Non so se quel che vedevo in questi anni di tirocinio e quel mesetto di specialità è simile a quel che succede nel resto d’Italia, ma mi dicono di sì, circa da una quarantina d’anni.
Qui c’è stata una di Reggio Emilia che è stata a visitata lo stesso numero di volte di un tizio nato a Mumbai.
C’era un signore proprietario di una fabbrica di bulloni che aveva il pigiamino da ospedale di Armani, era stato portato qui dalla figlia che guidava un Cayenne. Lui dializzava di fianco a un ragazzotto italo-indonesiano cANCA positivo che ascoltava musica trap a tutto volume. Suo padre arrivava con una FIAT Duna.
Un ingegnere distinto di mezza età, stava discutendo con un pastore mormone che gli aveva attaccato bottone e non lo lasciava finire di guardare Netflix, sembrava esasperato poveretto, ma troppo timido per dirgli di smettere.
Un signore con un OSAS spaventosa teneva svegli i suoi malcapitati compagni di stanza, una giornata stavano arrivando quasi alle mani, poi per fortuna la sua lastra del torace ha permesso la dimissione e hanno ricominciato a dormire. Il giorno dopo, i due rimasti, erano intenti a discutere animatamente di politica: uno quando c’era LVI, uno quando c’era il PCI.
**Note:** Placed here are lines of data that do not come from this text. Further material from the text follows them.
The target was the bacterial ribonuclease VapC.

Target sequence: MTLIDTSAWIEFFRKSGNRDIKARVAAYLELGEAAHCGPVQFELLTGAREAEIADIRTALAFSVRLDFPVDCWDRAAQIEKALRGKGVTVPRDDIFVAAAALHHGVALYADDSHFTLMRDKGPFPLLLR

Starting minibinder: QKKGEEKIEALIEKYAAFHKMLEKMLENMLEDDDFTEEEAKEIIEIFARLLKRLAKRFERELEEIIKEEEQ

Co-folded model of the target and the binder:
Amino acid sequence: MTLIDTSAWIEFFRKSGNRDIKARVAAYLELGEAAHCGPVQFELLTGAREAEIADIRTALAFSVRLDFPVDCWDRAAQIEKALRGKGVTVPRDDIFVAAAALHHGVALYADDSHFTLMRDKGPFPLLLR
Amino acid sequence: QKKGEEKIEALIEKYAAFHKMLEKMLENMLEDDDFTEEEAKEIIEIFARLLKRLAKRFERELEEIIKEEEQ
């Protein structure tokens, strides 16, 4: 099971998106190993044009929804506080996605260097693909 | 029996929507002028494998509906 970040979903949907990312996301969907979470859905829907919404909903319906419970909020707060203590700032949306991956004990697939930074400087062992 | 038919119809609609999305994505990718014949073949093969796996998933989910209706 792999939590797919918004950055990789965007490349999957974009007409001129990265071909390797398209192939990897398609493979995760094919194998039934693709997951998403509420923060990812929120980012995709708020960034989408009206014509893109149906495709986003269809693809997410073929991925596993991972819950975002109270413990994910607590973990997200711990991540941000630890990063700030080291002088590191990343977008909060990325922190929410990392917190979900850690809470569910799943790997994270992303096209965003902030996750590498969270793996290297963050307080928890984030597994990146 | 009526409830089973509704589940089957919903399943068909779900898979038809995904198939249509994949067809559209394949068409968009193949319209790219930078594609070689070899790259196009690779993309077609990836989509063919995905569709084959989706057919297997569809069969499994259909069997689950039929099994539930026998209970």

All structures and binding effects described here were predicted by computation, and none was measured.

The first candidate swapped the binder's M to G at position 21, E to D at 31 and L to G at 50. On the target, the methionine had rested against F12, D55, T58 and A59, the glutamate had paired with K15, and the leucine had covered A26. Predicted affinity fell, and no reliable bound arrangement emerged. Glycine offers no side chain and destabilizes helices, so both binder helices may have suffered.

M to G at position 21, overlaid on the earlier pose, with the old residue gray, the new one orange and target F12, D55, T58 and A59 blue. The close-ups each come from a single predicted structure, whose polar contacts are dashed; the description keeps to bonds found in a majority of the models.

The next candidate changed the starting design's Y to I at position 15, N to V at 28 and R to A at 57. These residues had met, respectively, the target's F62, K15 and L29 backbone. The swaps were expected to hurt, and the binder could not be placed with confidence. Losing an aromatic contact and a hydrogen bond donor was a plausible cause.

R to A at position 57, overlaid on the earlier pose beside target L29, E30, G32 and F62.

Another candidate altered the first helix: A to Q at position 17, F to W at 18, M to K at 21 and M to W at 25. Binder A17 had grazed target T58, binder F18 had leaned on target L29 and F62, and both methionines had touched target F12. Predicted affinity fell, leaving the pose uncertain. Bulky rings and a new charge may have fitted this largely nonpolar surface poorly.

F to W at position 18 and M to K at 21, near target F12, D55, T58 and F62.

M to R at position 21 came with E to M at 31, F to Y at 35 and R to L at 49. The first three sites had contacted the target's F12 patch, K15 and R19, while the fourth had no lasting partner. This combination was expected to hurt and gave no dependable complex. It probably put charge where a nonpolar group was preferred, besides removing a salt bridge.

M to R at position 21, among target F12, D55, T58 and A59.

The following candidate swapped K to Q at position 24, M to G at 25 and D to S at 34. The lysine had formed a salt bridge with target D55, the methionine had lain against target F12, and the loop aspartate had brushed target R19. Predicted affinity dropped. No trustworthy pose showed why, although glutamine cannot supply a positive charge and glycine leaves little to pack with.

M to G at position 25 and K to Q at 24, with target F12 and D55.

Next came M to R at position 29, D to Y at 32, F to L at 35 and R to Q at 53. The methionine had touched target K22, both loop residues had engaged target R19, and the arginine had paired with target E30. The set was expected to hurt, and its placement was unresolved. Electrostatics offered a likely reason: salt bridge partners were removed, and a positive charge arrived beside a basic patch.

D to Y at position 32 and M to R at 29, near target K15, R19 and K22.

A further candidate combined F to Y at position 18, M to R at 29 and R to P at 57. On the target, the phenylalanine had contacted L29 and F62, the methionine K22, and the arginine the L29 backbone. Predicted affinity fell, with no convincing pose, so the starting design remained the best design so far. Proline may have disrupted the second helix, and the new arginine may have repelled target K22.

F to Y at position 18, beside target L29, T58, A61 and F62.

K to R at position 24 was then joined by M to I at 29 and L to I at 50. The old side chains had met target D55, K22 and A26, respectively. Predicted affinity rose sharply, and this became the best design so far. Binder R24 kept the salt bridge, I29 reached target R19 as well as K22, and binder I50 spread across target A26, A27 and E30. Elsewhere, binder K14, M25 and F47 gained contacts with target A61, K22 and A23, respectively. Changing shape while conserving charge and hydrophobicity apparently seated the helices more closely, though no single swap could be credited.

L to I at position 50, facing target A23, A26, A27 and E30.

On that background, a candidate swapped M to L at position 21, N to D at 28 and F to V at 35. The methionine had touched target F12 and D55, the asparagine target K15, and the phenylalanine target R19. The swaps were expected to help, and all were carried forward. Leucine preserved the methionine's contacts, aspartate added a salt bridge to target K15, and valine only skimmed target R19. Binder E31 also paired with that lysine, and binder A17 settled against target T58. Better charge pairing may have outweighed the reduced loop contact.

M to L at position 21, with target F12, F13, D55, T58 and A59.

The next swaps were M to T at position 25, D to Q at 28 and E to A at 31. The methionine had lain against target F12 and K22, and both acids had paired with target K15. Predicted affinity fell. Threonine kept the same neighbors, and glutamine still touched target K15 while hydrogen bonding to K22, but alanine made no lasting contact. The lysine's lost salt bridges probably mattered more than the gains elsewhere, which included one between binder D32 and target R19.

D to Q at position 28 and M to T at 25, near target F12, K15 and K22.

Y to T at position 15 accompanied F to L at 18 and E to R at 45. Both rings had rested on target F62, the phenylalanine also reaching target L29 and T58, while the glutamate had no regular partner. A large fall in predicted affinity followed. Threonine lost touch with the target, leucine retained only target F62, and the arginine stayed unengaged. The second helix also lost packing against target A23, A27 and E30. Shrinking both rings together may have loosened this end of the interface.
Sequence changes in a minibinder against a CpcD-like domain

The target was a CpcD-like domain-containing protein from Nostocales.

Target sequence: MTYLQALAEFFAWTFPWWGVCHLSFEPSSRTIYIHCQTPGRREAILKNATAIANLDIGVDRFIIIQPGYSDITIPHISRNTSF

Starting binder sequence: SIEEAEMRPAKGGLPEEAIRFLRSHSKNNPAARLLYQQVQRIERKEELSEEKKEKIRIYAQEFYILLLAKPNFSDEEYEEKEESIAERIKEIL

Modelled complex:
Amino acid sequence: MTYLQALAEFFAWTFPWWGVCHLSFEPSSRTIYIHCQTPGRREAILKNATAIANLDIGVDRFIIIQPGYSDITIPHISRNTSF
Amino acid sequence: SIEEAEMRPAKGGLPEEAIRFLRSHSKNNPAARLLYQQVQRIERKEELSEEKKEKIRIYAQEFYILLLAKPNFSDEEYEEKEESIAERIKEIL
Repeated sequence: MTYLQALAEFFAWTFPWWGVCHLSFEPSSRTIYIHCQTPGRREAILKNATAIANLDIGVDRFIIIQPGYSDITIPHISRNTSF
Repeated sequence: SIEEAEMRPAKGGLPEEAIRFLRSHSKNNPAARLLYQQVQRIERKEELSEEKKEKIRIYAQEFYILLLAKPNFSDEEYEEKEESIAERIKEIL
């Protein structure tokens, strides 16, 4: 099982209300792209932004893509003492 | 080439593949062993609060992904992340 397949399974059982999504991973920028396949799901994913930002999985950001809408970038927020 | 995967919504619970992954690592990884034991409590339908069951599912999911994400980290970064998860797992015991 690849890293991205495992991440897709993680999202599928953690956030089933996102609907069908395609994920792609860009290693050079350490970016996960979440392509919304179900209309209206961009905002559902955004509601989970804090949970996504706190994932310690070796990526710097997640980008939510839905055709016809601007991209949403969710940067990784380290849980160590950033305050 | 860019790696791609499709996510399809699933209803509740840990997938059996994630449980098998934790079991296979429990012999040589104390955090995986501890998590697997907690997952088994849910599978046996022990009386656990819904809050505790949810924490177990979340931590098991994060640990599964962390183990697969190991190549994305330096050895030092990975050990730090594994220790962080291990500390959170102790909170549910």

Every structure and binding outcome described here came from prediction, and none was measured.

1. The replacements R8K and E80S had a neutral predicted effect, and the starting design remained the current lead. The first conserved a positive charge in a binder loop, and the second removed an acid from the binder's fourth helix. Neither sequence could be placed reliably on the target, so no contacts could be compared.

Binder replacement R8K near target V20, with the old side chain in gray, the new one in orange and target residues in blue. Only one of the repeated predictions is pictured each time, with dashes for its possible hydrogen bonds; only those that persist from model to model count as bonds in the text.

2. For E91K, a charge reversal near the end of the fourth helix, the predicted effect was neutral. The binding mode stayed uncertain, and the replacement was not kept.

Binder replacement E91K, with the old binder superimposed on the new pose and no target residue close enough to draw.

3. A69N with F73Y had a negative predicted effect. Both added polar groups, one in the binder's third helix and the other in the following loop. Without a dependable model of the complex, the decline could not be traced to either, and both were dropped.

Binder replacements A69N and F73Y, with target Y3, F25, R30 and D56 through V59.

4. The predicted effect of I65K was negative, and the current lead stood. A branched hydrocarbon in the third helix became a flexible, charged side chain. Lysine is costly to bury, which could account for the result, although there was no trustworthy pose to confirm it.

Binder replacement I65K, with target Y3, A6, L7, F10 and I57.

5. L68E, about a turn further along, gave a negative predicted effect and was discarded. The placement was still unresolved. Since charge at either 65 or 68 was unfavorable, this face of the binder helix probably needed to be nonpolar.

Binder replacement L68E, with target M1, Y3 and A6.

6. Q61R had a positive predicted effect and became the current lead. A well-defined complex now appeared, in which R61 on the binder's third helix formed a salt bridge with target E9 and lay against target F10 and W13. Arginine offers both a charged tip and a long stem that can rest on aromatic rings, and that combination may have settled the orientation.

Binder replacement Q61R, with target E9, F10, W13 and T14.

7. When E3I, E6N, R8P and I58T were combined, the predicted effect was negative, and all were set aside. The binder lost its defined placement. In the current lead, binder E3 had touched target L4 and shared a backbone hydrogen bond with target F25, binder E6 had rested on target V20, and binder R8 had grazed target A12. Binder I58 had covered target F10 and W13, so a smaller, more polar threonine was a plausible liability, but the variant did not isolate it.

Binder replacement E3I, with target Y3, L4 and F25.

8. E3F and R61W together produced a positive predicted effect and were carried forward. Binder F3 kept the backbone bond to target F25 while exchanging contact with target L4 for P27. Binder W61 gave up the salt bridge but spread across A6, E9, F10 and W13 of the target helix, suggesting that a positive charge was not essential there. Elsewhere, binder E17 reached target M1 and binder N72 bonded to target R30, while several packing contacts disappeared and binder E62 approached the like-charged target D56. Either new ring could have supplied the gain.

Qui il rene che arriva non guarda in faccia chi lo riceve, neanche nel portafoglio. Guarda la lista.
Un signore della bassa modenese ha chiesto a un medico come mai parlasse l’africano, visto che aveva visitato il suo vicino, Ghanese, in inglese.
Una paziente cantava la Tosca a squarciagola con voce da soprano mentre un corridoio più in là da un tablet usciva la voce di Cheb Khaled a intonare Aicha.
Nello stesso corridoio passano i meridionali e i settentrionali, le devote a Padre Pio e a Sai Baba, chi prega al mattino o chi alle cinque di pomeriggio verso est, chi la sera prima di addormentarsi e chi bestemmia ogni piè sospinto, i molti anziani e i pochi giovani, quelli che hanno qualche dente rimasto e quelli che si fanno il lifting, quelli che non sono mai usciti dalla provincia, quelli che sono arrivati in Italia in Business Class e quelli, anche, che ci sono arrivati a piedi.
C’è gente strana che gira, persone diverse, un turbinare di volti e di storie, che ricordano poi sotto sotto che a vedere i protagonisti nel punto più basso del bisogno in parte dimostra quanto siamo poi talmente tutti uguali da avere almeno il diritto di essere curati al meglio possibile. Senza dover calibrare l’antibiotico sull’assicurazione, ma più sul filtrato renale. Forse, in tutti i suoi limiti e in tutto l’impegno che dobbiamo metterci per migliorarlo soprattutto noi dall’interno, avere un Sistema Sanitario universalistico è la via migliore per mantenerlo umano.